**What you need to do:**
Beginning at the line containing "Phe29Arg, superimposed on", repeat each line below exactly up to and including the line containing "After Leu100Phe, the". Do not repeat the pictures.

Dataset entries:
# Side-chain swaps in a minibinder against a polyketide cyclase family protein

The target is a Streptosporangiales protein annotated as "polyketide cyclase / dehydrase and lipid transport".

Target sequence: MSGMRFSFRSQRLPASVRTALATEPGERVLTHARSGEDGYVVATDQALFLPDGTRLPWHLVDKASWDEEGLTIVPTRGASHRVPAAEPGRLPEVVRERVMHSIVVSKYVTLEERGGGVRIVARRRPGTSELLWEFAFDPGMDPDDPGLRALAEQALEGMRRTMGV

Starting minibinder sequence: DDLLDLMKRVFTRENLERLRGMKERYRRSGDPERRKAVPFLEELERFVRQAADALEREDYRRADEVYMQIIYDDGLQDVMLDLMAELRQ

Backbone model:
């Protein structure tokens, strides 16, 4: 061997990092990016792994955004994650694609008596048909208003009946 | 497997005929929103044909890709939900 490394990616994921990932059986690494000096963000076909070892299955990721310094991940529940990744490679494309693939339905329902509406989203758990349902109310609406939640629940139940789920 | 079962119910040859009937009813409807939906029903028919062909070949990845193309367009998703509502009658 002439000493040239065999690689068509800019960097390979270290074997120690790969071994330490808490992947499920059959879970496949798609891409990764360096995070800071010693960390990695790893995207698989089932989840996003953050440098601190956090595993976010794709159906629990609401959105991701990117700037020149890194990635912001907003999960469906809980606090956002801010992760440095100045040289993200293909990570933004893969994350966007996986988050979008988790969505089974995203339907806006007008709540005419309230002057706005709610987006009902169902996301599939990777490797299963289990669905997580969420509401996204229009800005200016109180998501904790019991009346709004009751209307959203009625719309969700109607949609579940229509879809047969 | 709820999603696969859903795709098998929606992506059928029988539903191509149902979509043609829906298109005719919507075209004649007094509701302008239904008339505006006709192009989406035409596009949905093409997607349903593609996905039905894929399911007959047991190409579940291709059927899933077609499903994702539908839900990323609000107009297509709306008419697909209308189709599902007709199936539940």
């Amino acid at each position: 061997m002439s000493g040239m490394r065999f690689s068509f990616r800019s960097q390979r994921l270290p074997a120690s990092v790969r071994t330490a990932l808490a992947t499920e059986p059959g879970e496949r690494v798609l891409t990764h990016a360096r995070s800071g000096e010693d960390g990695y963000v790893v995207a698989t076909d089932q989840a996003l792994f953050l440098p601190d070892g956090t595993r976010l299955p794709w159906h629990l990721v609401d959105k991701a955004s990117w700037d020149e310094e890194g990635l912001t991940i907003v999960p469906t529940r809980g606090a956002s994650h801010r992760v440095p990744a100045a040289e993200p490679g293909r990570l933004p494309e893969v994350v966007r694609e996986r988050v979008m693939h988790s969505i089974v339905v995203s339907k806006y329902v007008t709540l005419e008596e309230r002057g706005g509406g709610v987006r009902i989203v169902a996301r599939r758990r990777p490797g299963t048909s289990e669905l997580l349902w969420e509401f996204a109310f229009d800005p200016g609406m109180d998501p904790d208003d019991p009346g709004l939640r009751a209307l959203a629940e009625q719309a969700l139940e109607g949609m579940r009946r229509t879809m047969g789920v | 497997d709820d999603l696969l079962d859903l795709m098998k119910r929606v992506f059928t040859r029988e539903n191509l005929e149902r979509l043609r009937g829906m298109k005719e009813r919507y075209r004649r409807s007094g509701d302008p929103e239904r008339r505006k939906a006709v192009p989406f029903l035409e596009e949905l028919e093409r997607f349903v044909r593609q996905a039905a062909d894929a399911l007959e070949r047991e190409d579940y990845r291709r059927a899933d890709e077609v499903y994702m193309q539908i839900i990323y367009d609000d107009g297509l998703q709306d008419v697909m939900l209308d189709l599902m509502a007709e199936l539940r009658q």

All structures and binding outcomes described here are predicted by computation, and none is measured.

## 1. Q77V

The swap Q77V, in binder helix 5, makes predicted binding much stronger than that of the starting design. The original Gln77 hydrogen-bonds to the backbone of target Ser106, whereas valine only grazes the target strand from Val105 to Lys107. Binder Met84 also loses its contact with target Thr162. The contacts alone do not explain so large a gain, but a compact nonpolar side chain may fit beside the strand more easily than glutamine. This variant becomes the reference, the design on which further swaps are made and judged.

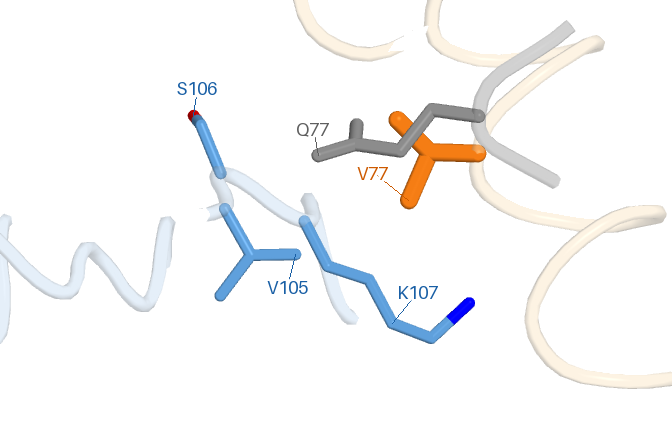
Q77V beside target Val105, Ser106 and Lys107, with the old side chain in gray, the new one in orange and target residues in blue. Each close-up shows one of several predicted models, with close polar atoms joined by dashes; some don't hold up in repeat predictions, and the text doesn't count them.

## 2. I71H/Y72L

==

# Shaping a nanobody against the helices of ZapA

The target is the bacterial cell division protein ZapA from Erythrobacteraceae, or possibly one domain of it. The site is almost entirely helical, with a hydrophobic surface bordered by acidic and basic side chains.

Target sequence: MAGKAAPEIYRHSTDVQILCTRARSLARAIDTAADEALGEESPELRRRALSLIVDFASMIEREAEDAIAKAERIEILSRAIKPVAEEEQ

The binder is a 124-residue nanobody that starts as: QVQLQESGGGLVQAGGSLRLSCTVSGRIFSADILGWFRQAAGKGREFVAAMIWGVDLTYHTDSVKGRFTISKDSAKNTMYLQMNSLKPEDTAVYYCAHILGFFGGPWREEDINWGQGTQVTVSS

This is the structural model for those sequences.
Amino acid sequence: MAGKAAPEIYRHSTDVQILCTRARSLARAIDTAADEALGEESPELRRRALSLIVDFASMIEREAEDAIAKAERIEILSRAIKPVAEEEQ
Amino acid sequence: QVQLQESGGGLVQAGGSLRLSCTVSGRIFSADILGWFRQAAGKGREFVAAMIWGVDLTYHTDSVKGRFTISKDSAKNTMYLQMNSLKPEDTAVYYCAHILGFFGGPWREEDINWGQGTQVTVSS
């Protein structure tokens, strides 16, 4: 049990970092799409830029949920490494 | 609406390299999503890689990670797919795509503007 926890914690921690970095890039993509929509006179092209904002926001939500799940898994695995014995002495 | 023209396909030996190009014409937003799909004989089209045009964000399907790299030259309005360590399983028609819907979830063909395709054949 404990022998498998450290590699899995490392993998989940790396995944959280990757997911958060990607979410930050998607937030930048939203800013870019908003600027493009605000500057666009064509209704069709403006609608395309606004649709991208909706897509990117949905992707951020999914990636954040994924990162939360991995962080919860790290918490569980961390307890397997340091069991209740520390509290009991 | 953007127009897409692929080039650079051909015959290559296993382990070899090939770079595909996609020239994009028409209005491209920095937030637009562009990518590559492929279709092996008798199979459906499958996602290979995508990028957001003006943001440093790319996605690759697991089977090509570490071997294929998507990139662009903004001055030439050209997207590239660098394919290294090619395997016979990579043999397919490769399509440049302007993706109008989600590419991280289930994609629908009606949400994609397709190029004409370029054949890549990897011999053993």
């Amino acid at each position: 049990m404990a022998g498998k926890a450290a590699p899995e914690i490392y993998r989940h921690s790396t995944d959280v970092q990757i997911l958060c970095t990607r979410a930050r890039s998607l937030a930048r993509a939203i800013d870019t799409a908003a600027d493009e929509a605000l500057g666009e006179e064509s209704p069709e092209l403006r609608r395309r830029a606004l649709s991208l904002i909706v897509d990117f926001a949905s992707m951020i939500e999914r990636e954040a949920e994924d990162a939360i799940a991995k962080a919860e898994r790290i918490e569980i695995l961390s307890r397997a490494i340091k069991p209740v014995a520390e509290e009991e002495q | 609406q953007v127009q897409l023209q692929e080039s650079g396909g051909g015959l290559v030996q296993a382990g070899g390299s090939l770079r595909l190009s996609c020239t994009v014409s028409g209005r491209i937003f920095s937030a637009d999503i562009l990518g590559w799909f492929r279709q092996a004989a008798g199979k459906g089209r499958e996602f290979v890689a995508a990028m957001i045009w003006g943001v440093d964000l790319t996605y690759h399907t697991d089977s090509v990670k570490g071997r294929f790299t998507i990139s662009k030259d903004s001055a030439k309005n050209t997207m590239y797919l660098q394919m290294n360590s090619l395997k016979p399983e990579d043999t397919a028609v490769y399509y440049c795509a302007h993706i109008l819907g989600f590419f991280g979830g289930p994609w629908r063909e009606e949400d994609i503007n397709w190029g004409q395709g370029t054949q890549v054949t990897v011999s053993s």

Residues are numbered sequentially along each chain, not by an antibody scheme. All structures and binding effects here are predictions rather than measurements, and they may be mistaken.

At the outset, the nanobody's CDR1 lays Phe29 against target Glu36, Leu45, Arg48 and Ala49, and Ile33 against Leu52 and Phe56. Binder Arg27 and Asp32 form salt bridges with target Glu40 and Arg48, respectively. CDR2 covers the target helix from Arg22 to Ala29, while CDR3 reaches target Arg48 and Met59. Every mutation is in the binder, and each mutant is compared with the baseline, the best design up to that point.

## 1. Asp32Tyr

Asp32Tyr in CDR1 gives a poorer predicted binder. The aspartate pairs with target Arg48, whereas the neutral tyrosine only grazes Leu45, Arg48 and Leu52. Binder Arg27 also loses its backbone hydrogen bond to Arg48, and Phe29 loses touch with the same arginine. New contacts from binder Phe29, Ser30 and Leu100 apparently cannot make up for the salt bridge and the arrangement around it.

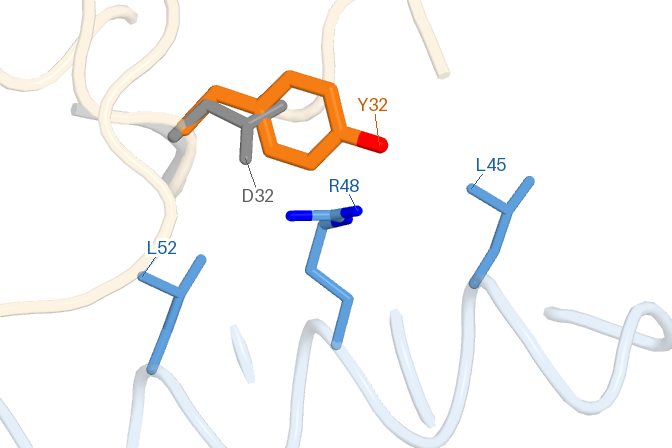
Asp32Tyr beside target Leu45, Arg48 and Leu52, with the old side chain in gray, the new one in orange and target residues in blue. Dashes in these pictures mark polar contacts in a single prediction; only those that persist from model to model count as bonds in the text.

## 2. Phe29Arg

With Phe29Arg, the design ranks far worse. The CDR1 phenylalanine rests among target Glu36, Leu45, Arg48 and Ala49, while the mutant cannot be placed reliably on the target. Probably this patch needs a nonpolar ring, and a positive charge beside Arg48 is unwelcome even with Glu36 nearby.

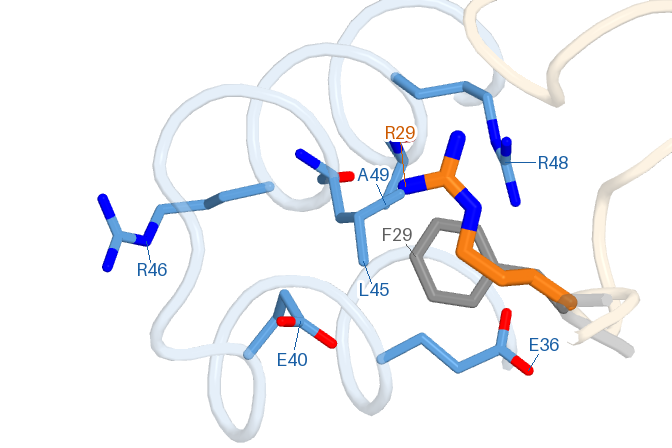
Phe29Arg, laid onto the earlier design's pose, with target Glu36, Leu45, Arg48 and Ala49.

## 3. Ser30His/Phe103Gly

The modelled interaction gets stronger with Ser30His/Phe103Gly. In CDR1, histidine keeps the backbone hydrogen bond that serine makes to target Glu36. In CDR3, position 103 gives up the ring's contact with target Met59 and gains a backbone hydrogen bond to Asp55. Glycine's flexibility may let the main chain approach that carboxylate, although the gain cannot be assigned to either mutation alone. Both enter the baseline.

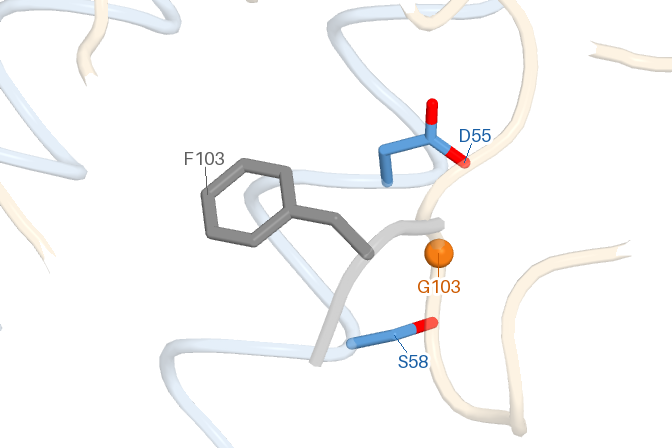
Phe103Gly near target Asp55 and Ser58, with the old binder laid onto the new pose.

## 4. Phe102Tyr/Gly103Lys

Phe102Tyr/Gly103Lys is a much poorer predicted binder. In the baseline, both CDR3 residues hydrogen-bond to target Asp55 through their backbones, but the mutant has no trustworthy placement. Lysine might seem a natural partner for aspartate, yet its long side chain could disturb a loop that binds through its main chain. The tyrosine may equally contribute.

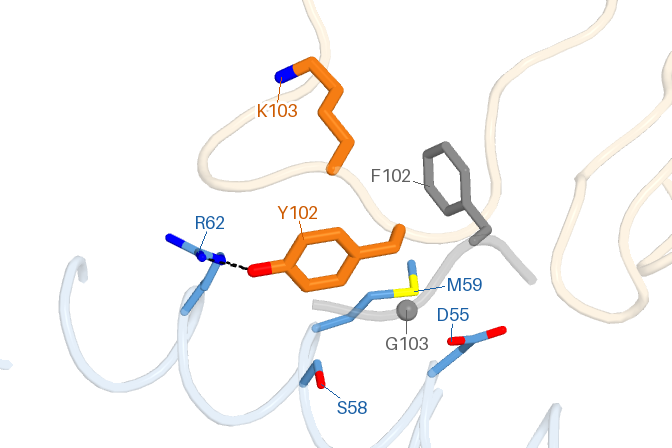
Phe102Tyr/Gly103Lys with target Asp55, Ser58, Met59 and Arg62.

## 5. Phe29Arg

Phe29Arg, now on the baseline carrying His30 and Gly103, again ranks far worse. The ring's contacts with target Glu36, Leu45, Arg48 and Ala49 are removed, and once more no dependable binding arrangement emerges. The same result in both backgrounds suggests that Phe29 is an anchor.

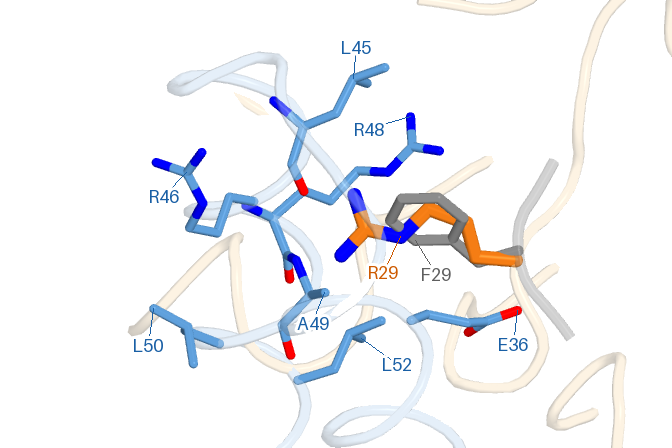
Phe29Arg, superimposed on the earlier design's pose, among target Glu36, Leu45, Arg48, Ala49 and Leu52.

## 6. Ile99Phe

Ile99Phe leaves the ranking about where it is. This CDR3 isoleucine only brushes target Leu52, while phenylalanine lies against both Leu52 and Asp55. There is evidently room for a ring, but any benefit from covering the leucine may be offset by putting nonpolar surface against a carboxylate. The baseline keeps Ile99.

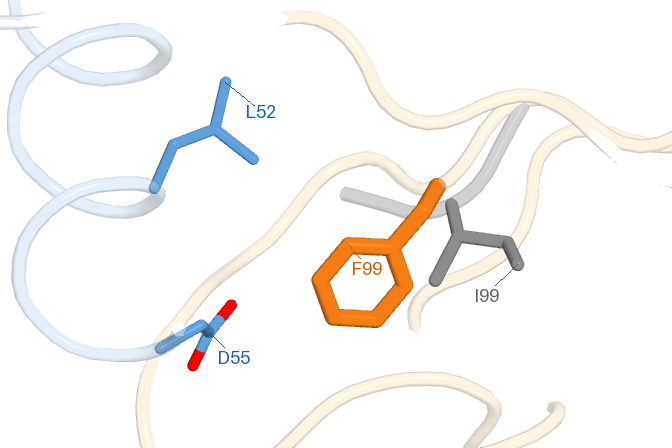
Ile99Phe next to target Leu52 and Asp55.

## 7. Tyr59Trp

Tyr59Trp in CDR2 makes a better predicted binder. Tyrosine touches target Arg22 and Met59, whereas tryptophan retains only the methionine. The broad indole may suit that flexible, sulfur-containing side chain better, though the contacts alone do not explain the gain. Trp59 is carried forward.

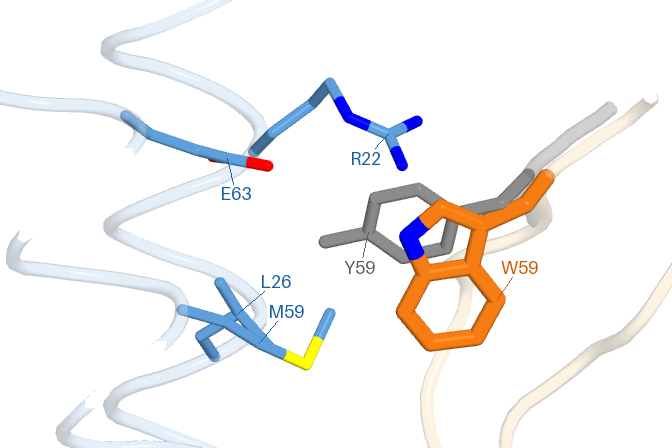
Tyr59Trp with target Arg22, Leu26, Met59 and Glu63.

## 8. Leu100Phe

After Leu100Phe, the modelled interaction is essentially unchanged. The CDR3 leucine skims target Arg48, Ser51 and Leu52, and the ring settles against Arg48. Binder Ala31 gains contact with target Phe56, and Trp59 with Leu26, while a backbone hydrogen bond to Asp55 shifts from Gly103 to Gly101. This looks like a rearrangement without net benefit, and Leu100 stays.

---

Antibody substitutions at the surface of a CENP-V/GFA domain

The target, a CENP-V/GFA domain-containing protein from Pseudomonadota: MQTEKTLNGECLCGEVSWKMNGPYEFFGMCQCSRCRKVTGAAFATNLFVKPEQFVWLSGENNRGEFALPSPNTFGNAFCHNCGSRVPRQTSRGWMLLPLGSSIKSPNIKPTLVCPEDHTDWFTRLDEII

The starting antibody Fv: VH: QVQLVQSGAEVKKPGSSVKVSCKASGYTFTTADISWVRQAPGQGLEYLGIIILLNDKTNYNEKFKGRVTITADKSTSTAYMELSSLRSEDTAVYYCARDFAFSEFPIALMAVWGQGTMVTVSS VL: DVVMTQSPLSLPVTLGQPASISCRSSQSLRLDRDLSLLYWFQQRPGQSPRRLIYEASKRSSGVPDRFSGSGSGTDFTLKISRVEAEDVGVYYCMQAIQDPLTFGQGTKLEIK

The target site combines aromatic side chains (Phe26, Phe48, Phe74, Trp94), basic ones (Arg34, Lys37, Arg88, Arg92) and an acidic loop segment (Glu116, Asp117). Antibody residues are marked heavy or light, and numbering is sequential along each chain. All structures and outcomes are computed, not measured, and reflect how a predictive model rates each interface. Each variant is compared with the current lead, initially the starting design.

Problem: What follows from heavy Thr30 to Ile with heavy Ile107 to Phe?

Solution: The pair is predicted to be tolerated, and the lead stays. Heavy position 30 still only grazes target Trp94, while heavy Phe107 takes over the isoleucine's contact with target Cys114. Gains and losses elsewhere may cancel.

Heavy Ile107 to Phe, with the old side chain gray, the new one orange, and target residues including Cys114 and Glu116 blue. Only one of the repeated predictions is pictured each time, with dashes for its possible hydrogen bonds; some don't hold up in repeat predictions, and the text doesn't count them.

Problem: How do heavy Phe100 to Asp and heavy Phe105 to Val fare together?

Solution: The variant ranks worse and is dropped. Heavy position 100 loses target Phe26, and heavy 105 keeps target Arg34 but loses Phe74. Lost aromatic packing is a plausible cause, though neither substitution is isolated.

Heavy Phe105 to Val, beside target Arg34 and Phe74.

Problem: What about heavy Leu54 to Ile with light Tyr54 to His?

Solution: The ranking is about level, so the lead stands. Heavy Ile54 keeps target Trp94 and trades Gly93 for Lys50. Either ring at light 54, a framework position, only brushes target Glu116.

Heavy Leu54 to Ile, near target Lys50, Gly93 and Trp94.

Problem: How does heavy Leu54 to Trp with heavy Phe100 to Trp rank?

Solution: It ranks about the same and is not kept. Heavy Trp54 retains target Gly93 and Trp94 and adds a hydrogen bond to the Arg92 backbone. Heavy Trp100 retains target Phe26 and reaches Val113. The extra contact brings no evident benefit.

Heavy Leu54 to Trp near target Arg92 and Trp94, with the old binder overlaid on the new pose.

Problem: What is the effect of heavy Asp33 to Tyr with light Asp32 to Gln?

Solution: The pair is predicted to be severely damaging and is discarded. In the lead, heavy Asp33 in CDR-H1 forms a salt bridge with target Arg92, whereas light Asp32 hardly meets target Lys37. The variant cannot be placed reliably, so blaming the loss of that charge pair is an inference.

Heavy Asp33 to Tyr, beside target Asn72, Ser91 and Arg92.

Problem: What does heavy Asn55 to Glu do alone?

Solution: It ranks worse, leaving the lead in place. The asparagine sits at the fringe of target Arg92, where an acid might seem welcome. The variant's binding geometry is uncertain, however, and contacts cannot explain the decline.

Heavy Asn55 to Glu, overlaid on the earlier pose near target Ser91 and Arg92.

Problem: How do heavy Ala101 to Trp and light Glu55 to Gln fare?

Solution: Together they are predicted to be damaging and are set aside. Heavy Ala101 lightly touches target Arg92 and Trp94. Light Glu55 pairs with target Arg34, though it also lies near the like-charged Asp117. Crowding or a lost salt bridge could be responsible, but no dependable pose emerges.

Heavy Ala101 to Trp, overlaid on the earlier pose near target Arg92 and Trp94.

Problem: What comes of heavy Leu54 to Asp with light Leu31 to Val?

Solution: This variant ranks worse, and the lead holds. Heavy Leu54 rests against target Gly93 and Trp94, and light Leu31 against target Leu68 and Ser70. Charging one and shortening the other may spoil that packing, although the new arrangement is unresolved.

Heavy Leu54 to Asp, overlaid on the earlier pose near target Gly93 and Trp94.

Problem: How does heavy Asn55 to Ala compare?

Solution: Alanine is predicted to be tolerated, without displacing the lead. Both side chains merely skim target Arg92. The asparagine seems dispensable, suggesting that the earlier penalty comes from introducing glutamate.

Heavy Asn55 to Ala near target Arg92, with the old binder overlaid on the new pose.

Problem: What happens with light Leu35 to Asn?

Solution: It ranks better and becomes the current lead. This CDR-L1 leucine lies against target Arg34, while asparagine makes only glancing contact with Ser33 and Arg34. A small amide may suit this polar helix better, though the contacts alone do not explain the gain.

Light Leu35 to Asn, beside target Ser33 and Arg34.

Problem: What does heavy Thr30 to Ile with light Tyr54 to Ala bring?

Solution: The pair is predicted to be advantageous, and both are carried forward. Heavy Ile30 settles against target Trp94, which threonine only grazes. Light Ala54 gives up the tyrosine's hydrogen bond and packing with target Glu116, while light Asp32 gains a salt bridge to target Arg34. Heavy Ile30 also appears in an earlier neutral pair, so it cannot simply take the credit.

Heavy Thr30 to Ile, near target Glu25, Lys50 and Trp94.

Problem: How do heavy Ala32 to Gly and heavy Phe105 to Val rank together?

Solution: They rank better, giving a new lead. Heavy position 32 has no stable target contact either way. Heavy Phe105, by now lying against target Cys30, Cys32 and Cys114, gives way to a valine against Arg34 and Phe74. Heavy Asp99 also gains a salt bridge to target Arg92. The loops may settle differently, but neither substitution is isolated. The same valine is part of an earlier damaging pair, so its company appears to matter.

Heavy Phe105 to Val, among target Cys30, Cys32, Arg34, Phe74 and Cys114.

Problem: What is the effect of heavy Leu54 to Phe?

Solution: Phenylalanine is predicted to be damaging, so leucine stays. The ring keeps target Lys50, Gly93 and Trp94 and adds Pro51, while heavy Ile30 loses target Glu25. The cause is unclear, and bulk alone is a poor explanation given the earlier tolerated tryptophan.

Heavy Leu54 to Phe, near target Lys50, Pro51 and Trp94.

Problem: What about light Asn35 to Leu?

**Result of this exercise:**
Phe29Arg, superimposed on the earlier design's pose, among target Glu36, Leu45, Arg48, Ala49 and Leu52.

## 6. Ile99Phe

Ile99Phe leaves the ranking about where it is. This CDR3 isoleucine only brushes target Leu52, while phenylalanine lies against both Leu52 and Asp55. There is evidently room for a ring, but any benefit from covering the leucine may be offset by putting nonpolar surface against a carboxylate. The baseline keeps Ile99.

Ile99Phe next to target Leu52 and Asp55.

## 7. Tyr59Trp

Tyr59Trp in CDR2 makes a better predicted binder. Tyrosine touches target Arg22 and Met59, whereas tryptophan retains only the methionine. The broad indole may suit that flexible, sulfur-containing side chain better, though the contacts alone do not explain the gain. Trp59 is carried forward.

Tyr59Trp with target Arg22, Leu26, Met59 and Glu63.

## 8. Leu100Phe

After Leu100Phe, the modelled interaction is essentially unchanged. The CDR3 leucine skims target Arg48, Ser51 and Leu52, and the ring settles against Arg48. Binder Ala31 gains contact with target Phe56, and Trp59 with Leu26, while a backbone hydrogen bond to Asp55 shifts from Gly103 to Gly101. This looks like a rearrangement without net benefit, and Leu100 stays.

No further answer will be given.